100 лекций о русской литературе ХХ века - стр. 117
Ну и напоследок немножко, собственно, о значении Розанова – как писателя. Многие его называли лучшим стилистом 1910-х годов, другие называли его растлителем русской литературы. Белый, скажем, или Гиппиус, или Мережковский враждовали с ним искренне и глубоко, и было почему. Потому что ведь Розанов так любит «свинью-матушку», он так любит конную статую Александра III, толстые зады кучеров, толстый зад этой бегемотообразной лошади, для него в этом и есть русская государственность, этот толстый ватный зад, такой уютный, такой родной. И то, что этим задом давят всё хорошее, что есть в стране, ему совершенно плевать. Как пишет Мережковский, такой стиль узнаешь сразу, это один человек в России так умеет, «льва по когтям». Так вот, когда думаешь, хороший ли писатель Розанов, – Розанов потрясающий выразитель и описатель самого себя. Никто с такой полнотой себя ещё не сохранил. Да, отвратительный, да, противный, пишет, помните, «с красным лицом и облизывающийся – вот я». Вот он такой, да. Литература – это мои штаны. Действительно, абсолютно интимная связь с литературой и с читателем, и «я с читателем не церемонюсь: пошёл к чёрту – пошёл к чёрту». Вот это у него есть. Но при всей фрагментарности, кокетливости, истеричности его стиля это всё очень живое. И когда он рыдает в «Апокалипсисе», это искренние рыдания, неважно почему, из-за чего, важна невероятная сила чувств. Эту книгу без слёз читать невозможно, потому что уходит безвозвратно что-то очень значимое, неважно, плохое или хорошее, важно, что родное. И это, пожалуй, то, чем Розанов в наибольшей степени в литературе остался. Не «Уединённым», не «Опавшими листьями», а вот этим предсмертным рыданием, которое, конечно, я думаю, искупило все его бывшие и не бывшие грехи.

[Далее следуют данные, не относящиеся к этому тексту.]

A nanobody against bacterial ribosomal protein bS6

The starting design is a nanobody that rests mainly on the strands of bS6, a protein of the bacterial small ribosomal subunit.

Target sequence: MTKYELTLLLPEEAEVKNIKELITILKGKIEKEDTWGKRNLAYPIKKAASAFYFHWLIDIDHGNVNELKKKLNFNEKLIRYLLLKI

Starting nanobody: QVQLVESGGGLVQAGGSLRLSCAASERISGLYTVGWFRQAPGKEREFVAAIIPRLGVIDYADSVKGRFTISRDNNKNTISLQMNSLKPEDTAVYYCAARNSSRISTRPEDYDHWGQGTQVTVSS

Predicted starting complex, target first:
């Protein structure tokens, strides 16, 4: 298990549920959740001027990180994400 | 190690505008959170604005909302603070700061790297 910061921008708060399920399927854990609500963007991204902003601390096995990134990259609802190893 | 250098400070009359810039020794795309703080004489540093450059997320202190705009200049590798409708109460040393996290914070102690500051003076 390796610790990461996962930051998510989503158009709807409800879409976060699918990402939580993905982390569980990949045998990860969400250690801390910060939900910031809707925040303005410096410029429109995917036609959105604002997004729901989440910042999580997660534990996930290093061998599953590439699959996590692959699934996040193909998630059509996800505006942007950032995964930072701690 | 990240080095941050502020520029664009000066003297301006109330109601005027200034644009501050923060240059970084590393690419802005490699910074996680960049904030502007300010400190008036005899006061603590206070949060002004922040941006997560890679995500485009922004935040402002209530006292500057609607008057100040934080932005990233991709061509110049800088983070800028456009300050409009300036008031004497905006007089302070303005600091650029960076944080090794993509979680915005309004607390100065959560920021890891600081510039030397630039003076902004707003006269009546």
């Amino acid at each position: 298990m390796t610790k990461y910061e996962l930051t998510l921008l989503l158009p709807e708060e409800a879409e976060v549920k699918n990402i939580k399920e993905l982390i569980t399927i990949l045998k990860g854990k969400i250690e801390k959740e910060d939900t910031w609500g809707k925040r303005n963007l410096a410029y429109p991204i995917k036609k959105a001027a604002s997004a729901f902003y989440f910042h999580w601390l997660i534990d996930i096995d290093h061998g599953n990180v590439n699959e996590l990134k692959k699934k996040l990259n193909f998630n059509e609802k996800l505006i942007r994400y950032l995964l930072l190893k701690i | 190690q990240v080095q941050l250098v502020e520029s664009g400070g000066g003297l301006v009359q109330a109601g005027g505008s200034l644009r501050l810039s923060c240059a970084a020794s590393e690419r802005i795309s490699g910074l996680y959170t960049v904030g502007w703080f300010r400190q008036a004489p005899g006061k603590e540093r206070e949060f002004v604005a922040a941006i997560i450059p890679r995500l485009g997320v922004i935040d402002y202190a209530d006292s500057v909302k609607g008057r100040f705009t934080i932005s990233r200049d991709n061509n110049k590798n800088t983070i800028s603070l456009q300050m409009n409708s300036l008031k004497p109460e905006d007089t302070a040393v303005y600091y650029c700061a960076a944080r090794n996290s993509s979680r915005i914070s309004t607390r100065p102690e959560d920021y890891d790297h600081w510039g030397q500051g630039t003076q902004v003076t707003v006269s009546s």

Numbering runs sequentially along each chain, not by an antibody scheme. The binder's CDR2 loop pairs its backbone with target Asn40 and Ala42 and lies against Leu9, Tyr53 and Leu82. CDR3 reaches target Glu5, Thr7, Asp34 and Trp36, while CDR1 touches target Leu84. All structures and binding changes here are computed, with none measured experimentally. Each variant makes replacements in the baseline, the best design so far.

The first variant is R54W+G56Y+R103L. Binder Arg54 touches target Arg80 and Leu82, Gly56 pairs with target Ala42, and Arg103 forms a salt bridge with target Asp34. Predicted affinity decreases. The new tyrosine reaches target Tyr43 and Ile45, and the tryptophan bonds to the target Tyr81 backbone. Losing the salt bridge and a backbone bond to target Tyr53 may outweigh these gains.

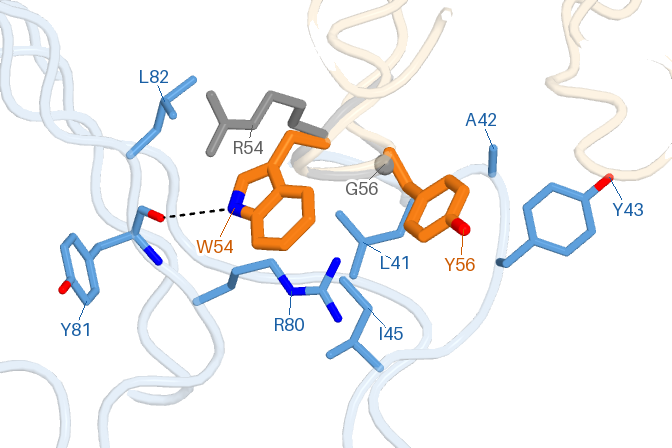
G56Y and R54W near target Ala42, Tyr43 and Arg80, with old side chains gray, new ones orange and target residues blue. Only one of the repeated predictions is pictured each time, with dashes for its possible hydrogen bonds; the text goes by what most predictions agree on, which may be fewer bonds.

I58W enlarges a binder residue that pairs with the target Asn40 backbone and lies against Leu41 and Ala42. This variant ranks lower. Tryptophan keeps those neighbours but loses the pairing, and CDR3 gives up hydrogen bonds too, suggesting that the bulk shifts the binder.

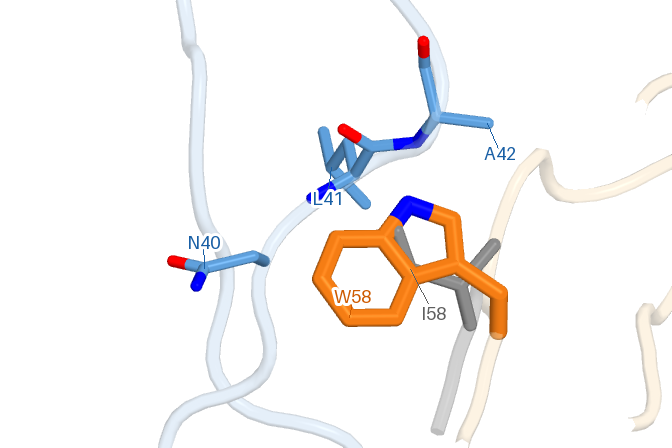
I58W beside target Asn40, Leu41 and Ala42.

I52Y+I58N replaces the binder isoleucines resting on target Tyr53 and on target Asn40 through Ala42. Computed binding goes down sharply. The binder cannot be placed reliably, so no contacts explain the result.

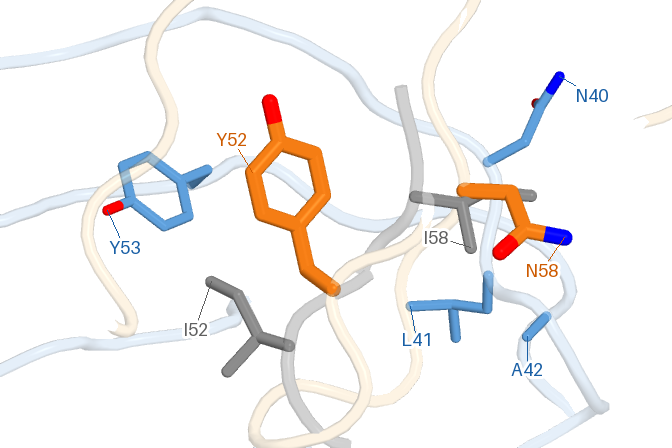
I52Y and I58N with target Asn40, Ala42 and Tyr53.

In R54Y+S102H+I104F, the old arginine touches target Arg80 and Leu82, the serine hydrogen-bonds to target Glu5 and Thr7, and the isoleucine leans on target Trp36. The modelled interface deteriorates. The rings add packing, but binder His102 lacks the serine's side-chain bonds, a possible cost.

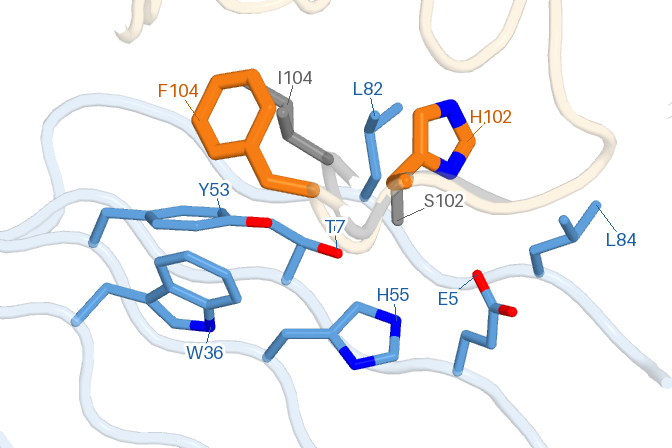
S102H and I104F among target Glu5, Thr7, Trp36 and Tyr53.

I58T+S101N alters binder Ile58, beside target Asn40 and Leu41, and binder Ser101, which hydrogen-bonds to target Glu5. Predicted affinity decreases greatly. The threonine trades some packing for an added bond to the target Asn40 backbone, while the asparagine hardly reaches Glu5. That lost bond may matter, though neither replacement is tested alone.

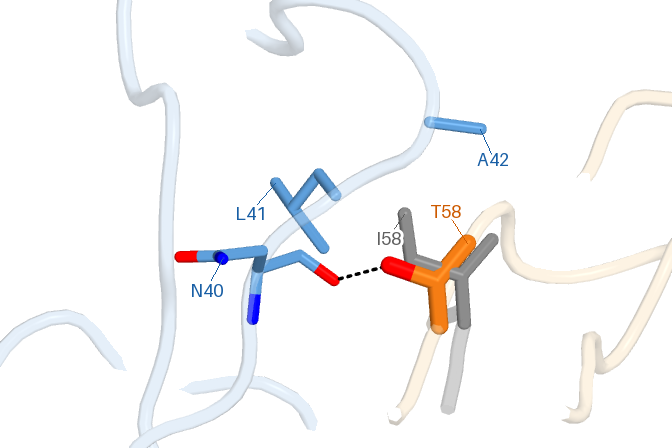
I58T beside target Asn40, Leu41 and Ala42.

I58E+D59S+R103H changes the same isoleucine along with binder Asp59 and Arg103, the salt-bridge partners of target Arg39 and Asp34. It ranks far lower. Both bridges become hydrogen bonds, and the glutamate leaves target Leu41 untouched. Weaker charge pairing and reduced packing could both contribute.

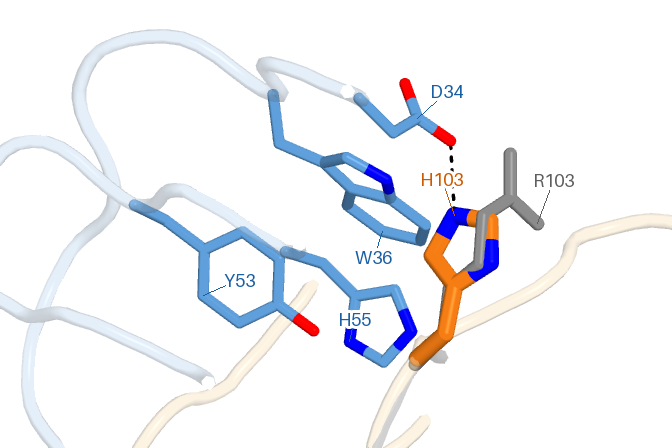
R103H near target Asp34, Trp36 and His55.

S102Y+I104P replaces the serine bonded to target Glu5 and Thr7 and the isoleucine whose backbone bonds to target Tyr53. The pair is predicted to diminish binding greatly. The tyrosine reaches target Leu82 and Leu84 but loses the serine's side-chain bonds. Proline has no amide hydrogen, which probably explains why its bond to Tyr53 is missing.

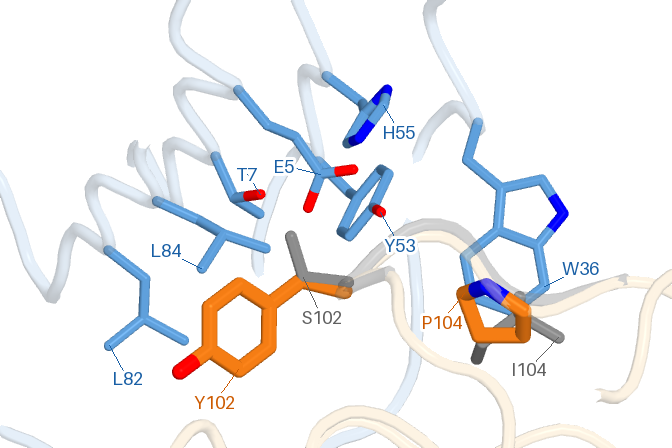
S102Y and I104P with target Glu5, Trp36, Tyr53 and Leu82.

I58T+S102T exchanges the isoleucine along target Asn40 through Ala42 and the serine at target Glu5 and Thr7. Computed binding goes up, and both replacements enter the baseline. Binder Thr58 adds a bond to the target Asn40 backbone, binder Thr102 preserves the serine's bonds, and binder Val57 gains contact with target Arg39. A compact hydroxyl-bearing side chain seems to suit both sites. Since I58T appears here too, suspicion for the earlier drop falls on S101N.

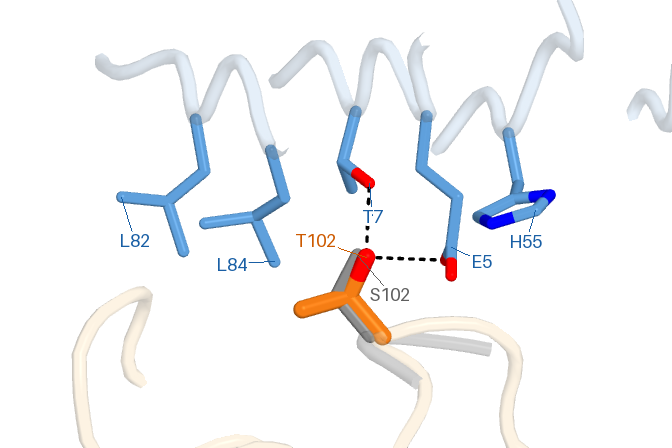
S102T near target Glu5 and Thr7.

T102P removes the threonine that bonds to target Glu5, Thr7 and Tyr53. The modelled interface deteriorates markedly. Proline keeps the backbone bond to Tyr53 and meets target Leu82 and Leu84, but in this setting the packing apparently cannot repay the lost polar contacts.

Правильный совершенно вопрос о том, что я думаю о розановском моральном облике. Я часто цитирую его фразу: «Я не такой подлец, чтобы говорить о морали»; действительно, у Розанова морального облика нету, он у него зыбкий, двоящийся. Вот неужели для того пришла моя душа, чтобы ей на фоне вечного небытия 20 лет погулять, а я бы её ограничивал. Нет, гуляй, душенька, гуляй, славненькая, говорит он. Розанов – вечный вопрос о том, что есть прекрасное. Кто-то говорит, что прекрасное должно быть эстетически пропорционально, совершенно. Кто-то говорит, что прекрасное должно быть полезно. Иван Ефремов пишет, что загнутые ресницы прекрасны, потому что они лучше предохраняют от снега, прекрасное прагматично. Чернышевский утверждает, что прекрасно всё здоровое и ужасно всё больное. А есть гегелевское понятие прекрасного, которое сводится к тому, что чем полнее выражена суть предмета, тем это более прекрасное, цельность стилистическая. Когда мы видим, например, заспиртованного, наглядного, хорошо препарированного скорпиона, нам же приятно на него смотреть. Это эстетически цельный скорпион, хотя он ужасно противный, мерзкий. И монстр может быть по-своему совершенен и может быть прекрасен. Вот Розанов, он может быть сколь угодно противен, но он так эстетически цельно запечатлён, мы так чувствуем его запах, мы так его физически видим, что его проза прекрасна. Наверное, да. Я не беру сейчас его теоретические воззрения, его книгу «О понимании», которая очень плохо написана просто, не беру его всякие литературно-критические работы, здесь он на фоне Мережковского просто совершенно беспомощный ремесленник. Но в самоописании, даже в такой книге, как «Сахарна», даже в такой книге, как «Осязательное и обонятельное отношение евреев к крови», совместной с Флоренским, даже в самых своих мракобесных заблуждениях – он ужасно живой и наглядный. Я не знаю в русской литературе человека, который бы полнее отразился в своих писаниях, чем Розанов. Ну разве что Ленин, наверное, полное отсутствие личности отражено в такой же беспрерывной графомании. Но студенты мои совершенно правильно говорят, что Розанов – отец ЖЖ. ЖЖ – это хорошо или плохо? Это отвратительно, но это очень наглядно. А наглядность – великая ценность.